Saturday, August 20, 2016

Illinois Supreme Court rejects property division for unmarried couples

The Chicago Tribune reports:
More than 35 years ago, the Illinois Supreme Court determined that common-law marriage would not be recognized in the state when justices ruled against a woman who sought property from a man she'd had children with, but never married.

The court's reasoning in 1979 was to uphold a "policy of discouraging cohabitation between unmarried parties and disfavoring nonmarital children," an Illinois appeals court wrote of the case years later.

The state's highest court weighed in on the issue again this week, in a lawsuit involving a Cook County judge who sought part ownership of her longtime partner's medical practice after the couple broke up.

This time around, the Supreme Court acknowledged that societal norms and attitudes about unmarried people living together are far from what they were in the 1970s.

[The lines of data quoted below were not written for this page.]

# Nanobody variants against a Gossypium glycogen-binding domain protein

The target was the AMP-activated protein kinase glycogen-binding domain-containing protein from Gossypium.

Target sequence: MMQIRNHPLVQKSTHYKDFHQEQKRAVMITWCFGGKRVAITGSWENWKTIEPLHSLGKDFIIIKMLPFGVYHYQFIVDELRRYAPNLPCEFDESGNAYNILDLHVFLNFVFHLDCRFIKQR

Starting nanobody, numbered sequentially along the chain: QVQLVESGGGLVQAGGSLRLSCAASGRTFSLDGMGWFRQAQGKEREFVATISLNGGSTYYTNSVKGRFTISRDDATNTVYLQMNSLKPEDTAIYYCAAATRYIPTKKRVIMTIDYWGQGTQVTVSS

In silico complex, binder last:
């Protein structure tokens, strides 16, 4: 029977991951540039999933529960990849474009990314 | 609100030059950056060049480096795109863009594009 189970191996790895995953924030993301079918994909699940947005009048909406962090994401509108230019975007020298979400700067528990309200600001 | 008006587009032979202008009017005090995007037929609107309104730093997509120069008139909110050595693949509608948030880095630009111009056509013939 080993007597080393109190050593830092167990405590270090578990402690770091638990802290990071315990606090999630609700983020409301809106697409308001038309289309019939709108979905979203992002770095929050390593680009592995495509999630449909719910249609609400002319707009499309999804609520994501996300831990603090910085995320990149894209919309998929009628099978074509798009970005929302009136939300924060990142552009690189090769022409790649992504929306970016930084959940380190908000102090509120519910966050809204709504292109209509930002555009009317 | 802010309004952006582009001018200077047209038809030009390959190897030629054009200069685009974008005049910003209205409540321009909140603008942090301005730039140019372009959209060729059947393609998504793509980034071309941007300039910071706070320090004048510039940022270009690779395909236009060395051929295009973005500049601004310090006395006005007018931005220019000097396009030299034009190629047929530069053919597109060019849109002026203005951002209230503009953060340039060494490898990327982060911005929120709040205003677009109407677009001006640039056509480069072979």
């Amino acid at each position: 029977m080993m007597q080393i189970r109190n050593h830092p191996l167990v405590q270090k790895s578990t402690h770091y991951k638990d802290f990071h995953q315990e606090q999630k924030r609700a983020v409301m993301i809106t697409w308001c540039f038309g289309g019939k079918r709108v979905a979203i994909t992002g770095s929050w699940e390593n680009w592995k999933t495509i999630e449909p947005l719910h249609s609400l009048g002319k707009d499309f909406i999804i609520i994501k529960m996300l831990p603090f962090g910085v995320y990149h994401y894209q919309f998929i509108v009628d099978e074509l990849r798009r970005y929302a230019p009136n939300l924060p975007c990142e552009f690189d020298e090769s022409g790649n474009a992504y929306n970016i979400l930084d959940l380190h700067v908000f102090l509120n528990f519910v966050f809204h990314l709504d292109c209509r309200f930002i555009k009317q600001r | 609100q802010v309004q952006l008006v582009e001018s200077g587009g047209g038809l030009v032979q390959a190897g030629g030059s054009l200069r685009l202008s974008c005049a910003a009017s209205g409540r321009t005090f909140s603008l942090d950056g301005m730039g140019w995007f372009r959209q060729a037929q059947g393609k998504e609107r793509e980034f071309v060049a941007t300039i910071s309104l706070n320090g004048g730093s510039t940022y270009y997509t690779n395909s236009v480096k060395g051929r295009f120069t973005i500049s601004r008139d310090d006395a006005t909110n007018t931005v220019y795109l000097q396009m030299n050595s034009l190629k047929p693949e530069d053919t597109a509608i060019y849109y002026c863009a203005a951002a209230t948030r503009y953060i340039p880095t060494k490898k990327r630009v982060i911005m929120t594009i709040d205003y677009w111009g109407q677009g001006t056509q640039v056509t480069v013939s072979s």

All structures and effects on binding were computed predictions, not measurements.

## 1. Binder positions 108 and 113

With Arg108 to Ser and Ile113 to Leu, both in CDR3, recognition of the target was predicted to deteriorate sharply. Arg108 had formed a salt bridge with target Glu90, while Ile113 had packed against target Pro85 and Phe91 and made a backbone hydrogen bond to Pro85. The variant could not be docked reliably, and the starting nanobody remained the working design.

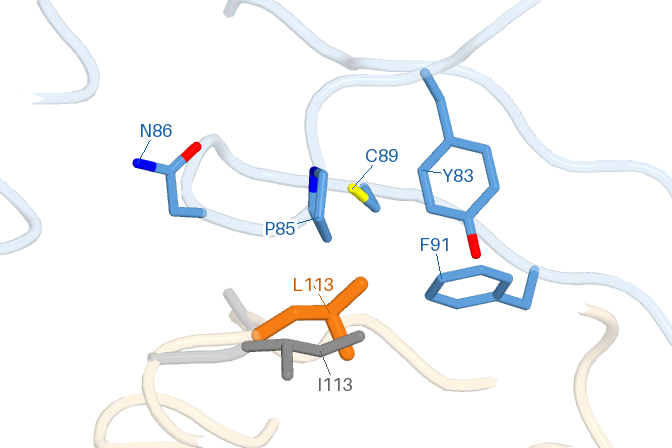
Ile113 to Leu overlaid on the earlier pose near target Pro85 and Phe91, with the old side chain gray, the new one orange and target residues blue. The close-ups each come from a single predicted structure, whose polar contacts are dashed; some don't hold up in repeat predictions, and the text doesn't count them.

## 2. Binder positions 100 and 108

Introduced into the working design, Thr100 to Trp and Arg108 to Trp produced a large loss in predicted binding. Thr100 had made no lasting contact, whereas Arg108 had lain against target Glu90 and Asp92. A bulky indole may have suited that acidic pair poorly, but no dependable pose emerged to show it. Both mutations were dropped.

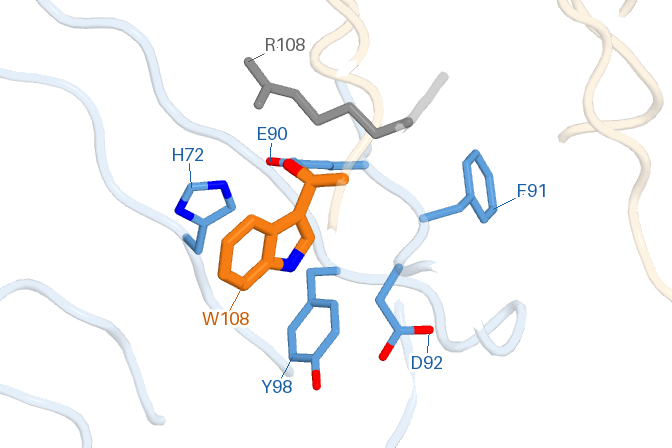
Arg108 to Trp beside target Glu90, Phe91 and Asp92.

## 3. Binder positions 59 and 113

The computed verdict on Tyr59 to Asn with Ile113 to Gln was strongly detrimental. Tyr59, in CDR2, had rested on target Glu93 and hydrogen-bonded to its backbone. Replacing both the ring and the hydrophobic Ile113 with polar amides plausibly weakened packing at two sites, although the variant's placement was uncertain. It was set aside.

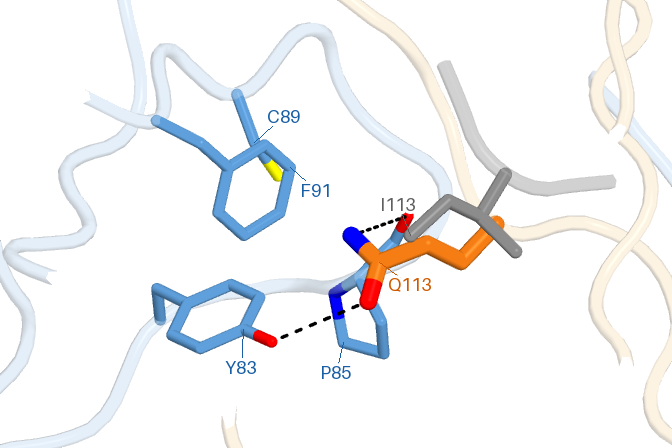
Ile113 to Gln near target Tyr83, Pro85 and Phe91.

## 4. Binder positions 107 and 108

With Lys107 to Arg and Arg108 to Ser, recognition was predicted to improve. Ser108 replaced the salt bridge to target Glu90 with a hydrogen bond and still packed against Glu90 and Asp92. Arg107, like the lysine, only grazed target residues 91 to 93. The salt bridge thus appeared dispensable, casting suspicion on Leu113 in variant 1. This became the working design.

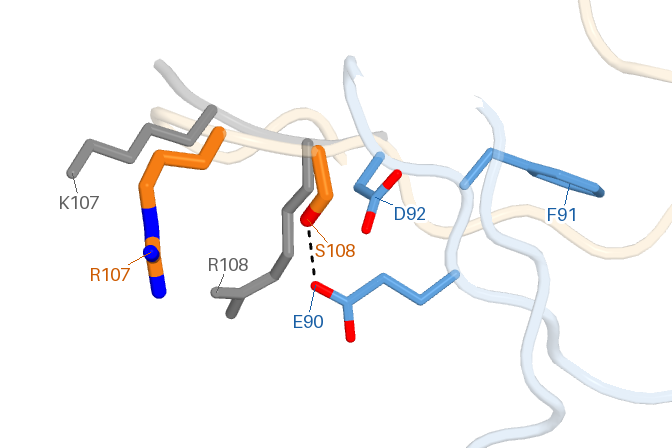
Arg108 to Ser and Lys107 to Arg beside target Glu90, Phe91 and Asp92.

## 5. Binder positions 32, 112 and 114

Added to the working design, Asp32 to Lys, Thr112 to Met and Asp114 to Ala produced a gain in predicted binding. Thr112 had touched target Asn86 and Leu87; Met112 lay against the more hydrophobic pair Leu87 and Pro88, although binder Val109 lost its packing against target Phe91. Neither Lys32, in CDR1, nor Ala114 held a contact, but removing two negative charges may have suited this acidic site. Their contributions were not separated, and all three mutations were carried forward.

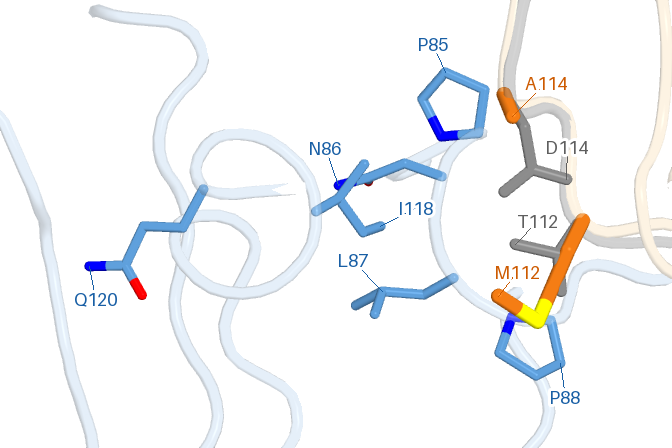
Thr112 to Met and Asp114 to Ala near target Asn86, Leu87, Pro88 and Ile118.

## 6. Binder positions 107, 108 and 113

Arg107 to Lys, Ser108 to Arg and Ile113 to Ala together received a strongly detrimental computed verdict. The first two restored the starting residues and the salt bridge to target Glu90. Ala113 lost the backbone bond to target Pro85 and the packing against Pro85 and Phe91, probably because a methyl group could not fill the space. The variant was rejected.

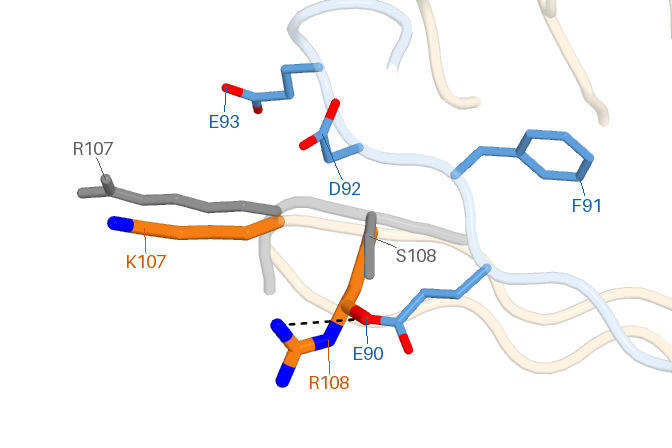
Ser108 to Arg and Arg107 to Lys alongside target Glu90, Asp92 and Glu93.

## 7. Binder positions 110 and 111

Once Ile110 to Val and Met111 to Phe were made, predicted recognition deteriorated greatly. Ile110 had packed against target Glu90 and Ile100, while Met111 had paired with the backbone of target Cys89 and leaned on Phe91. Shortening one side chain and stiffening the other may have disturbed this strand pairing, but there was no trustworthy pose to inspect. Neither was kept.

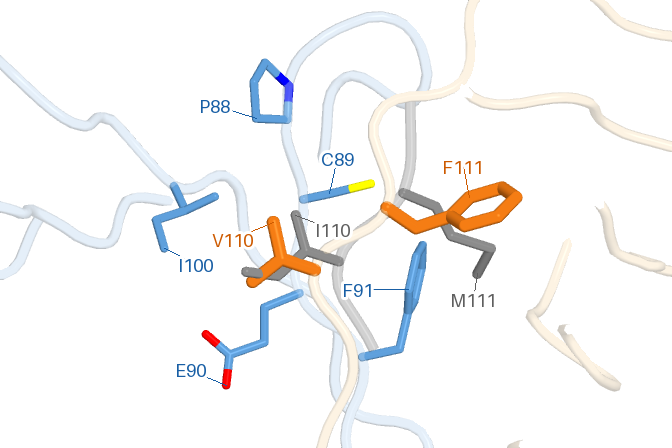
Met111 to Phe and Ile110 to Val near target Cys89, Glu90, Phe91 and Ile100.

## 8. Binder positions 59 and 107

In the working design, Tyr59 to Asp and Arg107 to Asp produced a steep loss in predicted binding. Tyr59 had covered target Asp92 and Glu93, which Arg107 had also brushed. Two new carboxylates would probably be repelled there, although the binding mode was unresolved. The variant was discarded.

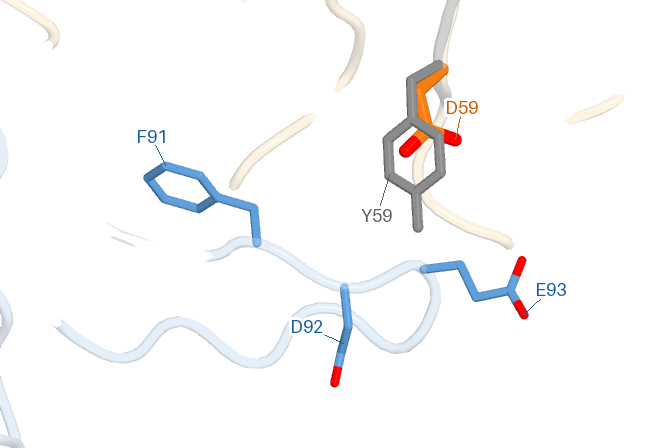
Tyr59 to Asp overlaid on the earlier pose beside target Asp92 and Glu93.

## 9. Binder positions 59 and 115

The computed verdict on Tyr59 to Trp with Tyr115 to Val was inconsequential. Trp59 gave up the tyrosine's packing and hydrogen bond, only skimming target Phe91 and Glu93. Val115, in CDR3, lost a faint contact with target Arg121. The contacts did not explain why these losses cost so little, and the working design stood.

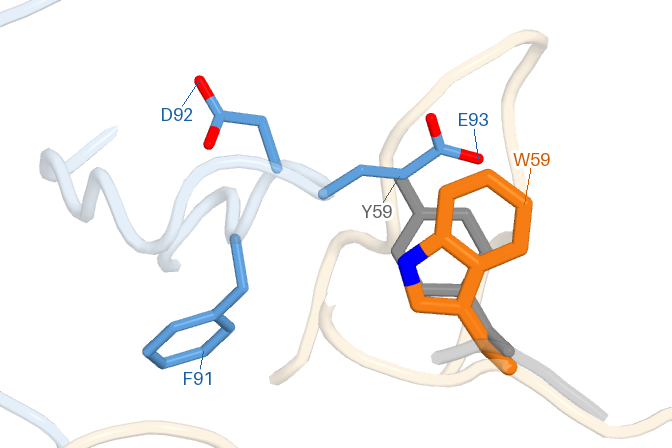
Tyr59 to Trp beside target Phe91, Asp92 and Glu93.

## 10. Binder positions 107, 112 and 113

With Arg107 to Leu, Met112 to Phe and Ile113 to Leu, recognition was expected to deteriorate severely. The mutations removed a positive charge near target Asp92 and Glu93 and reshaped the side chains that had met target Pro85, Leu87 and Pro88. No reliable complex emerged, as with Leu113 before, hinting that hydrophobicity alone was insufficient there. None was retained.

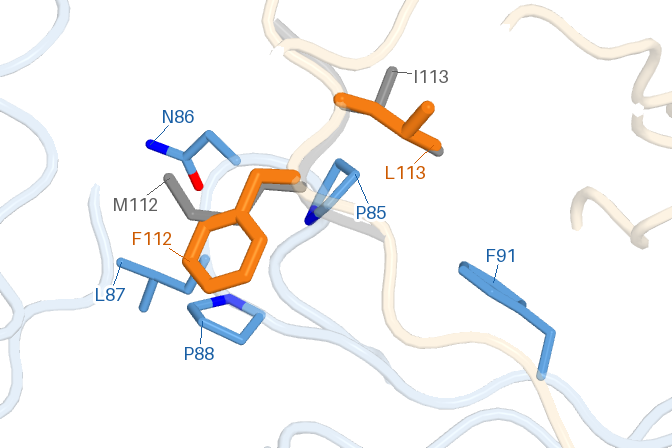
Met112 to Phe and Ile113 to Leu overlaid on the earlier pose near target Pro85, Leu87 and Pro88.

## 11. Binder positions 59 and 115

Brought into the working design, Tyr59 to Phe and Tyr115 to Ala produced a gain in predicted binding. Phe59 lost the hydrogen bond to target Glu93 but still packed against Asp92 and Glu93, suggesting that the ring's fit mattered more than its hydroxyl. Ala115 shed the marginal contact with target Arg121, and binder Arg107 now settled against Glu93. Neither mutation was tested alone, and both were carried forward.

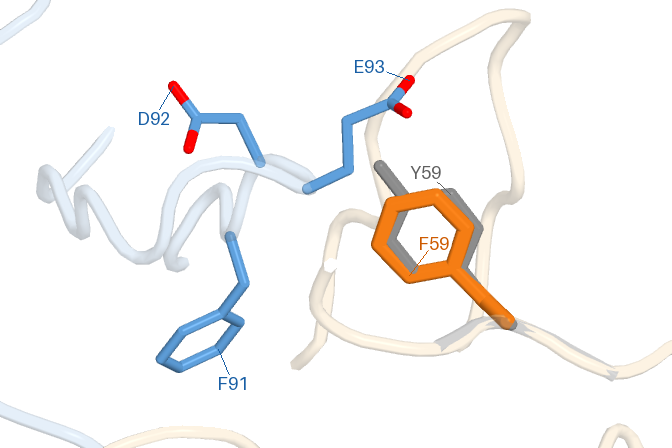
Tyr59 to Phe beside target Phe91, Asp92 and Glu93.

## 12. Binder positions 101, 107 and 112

Despite that change, and factoring in the legalization of same-sex marriage, the court ruled that unmarried domestic partners still have no right to the other's property if they break up.
There's more:
Though same-sex couples have won the right to marry in Illinois, some said they were disappointed in the ruling. They hoped the case would change the old law, calling it an archaic policy that discriminates against all unmarried couples, gay and straight.

"I'm shocked," said Shannon Minter, attorney for the National Center for Lesbian Rights, which helped represent Eileen Brewer, the Cook County judge who brought the suit. "It's a devastating setback for unmarried couples, and is so far out of line with current legislative policies in Illinois and the rest of the country."
Being married means something , still, in Illinois.